> _What needs to be done_: Look below for lines that hold the string "third" and copy each one.

> _Information provided_:
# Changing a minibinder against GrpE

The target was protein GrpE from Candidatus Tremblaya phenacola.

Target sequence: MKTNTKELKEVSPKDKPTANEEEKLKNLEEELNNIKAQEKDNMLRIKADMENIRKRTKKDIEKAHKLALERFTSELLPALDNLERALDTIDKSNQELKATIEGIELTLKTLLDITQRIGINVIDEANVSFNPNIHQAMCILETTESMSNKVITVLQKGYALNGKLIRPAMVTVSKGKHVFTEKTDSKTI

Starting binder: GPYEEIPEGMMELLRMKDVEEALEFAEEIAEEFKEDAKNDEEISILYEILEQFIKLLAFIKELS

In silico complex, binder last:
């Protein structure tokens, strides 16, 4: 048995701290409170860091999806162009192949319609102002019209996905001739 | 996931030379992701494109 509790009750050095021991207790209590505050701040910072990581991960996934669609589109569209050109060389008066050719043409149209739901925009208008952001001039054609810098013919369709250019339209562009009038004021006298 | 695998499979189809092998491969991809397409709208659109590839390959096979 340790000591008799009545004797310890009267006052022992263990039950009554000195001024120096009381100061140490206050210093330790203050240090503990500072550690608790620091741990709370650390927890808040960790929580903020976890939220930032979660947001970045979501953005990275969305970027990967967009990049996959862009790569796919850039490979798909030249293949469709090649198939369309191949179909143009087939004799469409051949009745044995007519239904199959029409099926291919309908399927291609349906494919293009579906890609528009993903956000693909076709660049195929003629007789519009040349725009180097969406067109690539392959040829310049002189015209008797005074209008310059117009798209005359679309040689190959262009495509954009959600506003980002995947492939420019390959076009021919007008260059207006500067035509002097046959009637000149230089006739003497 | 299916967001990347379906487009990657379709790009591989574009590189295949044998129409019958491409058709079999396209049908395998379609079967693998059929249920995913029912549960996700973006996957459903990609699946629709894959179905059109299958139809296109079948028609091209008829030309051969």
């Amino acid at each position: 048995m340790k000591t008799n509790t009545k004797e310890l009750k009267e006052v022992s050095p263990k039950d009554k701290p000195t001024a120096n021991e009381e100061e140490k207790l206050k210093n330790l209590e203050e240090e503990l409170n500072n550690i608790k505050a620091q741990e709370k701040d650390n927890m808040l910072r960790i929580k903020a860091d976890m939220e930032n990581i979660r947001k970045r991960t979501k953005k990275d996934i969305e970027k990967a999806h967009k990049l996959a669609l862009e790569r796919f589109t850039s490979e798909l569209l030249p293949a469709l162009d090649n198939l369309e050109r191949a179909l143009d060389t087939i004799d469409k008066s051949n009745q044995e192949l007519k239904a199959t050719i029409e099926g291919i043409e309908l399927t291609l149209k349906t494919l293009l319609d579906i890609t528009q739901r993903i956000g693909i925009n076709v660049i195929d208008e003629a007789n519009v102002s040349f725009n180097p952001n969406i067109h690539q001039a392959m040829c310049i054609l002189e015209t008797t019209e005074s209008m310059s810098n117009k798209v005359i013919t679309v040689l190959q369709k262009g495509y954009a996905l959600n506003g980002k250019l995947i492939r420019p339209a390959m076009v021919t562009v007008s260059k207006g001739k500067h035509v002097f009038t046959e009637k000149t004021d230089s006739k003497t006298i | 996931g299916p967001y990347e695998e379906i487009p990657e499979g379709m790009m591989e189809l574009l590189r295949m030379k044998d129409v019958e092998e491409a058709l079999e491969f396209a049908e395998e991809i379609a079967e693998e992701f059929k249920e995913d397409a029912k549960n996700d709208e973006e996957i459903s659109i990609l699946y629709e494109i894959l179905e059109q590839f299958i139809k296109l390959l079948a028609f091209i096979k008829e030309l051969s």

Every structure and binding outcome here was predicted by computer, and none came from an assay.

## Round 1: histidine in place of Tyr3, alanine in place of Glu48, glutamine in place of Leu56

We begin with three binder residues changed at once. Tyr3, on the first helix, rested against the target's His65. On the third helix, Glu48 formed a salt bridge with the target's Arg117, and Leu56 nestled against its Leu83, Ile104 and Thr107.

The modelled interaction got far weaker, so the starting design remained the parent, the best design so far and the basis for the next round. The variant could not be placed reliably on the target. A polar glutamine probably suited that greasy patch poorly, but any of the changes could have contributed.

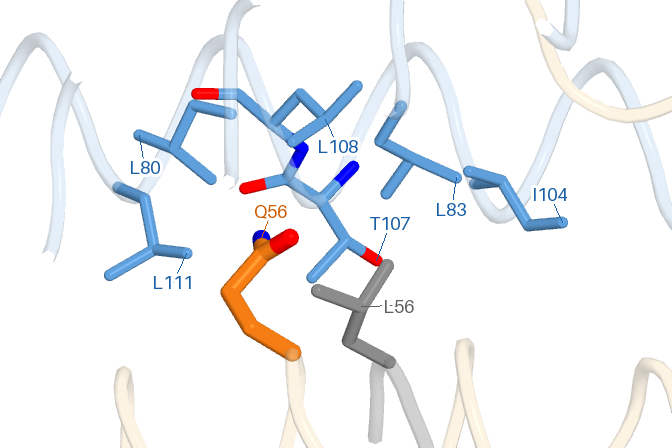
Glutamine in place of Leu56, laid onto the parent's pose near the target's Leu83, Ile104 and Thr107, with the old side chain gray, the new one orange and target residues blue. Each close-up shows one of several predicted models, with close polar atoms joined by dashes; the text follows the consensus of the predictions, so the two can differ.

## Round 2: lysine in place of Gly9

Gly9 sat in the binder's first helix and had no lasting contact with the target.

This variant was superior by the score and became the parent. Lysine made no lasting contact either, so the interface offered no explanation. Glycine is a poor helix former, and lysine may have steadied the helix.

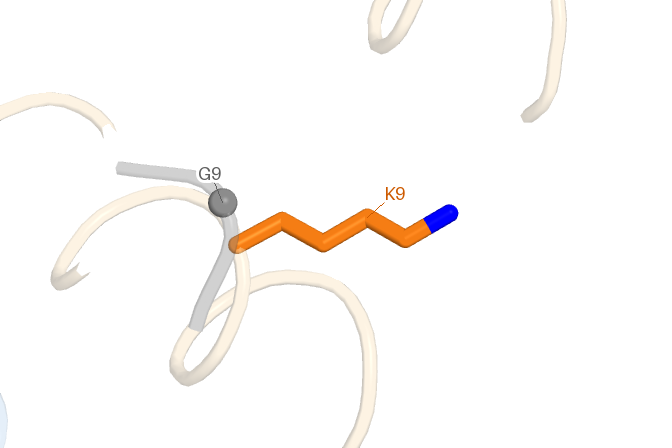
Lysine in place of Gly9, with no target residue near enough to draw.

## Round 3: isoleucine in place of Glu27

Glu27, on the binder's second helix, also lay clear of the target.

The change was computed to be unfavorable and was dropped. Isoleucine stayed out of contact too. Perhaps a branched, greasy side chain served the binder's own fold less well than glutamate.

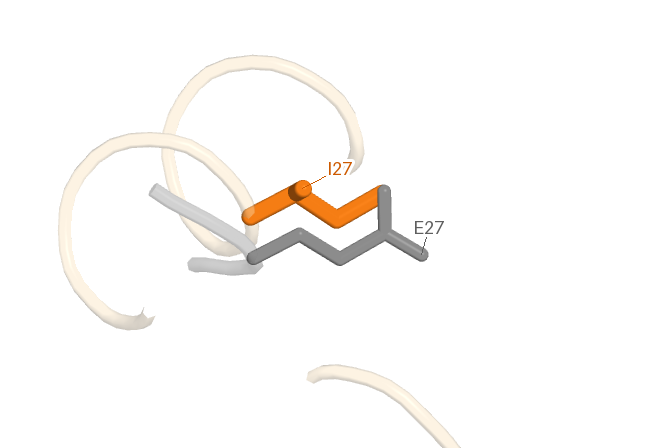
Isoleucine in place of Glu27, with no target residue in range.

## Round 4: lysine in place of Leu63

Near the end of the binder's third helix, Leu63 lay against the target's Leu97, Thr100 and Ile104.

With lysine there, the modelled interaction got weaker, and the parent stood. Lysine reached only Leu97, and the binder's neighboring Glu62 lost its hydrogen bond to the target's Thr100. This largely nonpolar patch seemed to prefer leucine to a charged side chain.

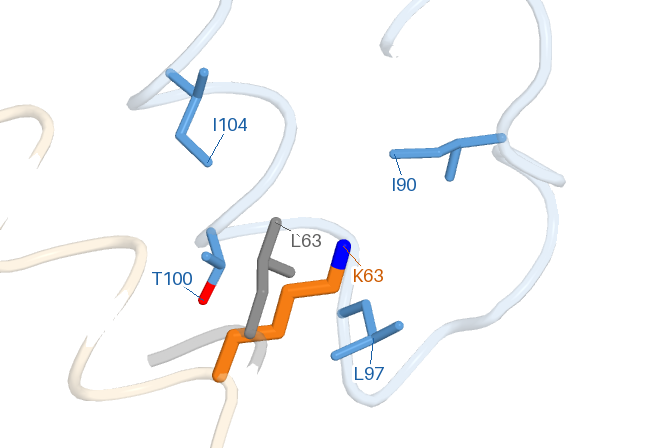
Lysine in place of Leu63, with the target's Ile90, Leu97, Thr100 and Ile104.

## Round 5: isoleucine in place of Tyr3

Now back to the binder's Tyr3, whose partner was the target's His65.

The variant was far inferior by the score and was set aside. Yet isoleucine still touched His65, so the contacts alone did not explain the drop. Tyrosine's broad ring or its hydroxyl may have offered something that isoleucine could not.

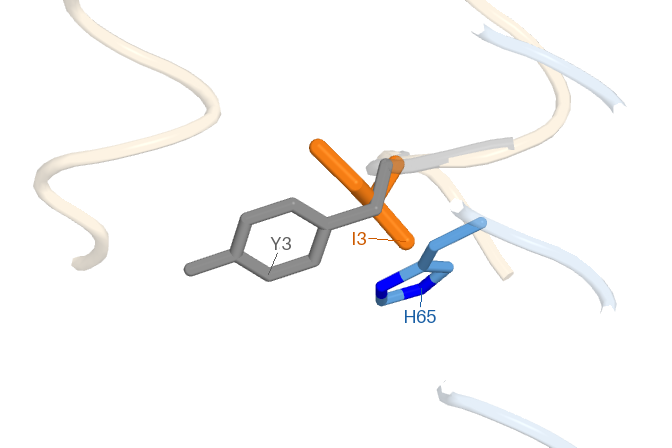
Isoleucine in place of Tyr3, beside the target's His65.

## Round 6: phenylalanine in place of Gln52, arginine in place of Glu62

> _Reply to the exercise_:
We begin with three binder residues changed at once. Tyr3, on the first helix, rested against the target's His65. On the third helix, Glu48 formed a salt bridge with the target's Arg117, and Leu56 nestled against its Leu83, Ile104 and Thr107.
Near the end of the binder's third helix, Leu63 lay against the target's Leu97, Thr100 and Ile104.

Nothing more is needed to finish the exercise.